Provided data:
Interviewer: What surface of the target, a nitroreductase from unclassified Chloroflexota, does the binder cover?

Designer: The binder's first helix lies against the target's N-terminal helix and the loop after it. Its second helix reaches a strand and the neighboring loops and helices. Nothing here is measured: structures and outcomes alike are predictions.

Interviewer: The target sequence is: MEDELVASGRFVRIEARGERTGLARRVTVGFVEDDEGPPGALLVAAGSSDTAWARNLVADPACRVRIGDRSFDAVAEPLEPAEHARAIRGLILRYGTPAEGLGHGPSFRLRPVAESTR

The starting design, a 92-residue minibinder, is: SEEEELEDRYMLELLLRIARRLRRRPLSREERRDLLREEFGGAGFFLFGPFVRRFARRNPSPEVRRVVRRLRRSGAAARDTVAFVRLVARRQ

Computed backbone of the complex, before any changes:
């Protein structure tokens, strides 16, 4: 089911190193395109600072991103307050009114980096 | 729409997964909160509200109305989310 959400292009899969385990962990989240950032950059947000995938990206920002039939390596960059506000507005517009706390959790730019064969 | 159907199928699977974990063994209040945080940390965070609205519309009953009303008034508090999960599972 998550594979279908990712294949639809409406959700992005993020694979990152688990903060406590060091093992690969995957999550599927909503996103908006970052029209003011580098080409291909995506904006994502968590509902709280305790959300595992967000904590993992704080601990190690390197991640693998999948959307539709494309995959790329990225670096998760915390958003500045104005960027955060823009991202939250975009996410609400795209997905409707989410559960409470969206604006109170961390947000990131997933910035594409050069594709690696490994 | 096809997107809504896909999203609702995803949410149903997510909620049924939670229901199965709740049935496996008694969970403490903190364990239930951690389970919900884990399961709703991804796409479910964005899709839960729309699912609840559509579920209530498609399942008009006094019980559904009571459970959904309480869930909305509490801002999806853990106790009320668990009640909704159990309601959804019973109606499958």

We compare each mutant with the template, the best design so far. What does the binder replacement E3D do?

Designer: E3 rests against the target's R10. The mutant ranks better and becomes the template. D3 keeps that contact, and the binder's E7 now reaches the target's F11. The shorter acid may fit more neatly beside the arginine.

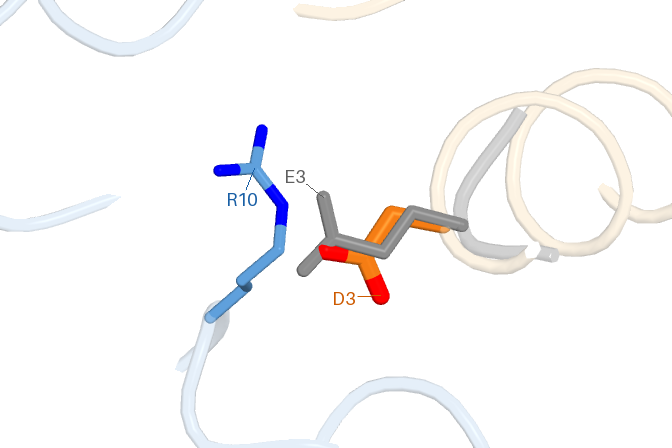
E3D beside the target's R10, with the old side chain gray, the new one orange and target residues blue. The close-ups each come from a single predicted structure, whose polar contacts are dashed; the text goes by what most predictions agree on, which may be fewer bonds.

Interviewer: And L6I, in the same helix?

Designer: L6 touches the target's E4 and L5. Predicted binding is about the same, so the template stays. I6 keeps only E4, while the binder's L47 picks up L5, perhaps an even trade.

Description of the task: Return nothing but the lines from the first line of the listing through the line with "Computed backbone of", please, keeping every one of them unchanged.

Result:
Interviewer: What surface of the target, a nitroreductase from unclassified Chloroflexota, does the binder cover?

Designer: The binder's first helix lies against the target's N-terminal helix and the loop after it. Its second helix reaches a strand and the neighboring loops and helices. Nothing here is measured: structures and outcomes alike are predictions.

Interviewer: The target sequence is: MEDELVASGRFVRIEARGERTGLARRVTVGFVEDDEGPPGALLVAAGSSDTAWARNLVADPACRVRIGDRSFDAVAEPLEPAEHARAIRGLILRYGTPAEGLGHGPSFRLRPVAESTR

The starting design, a 92-residue minibinder, is: SEEEELEDRYMLELLLRIARRLRRRPLSREERRDLLREEFGGAGFFLFGPFVRRFARRNPSPEVRRVVRRLRRSGAAARDTVAFVRLVARRQ

Computed backbone of the complex, before any changes:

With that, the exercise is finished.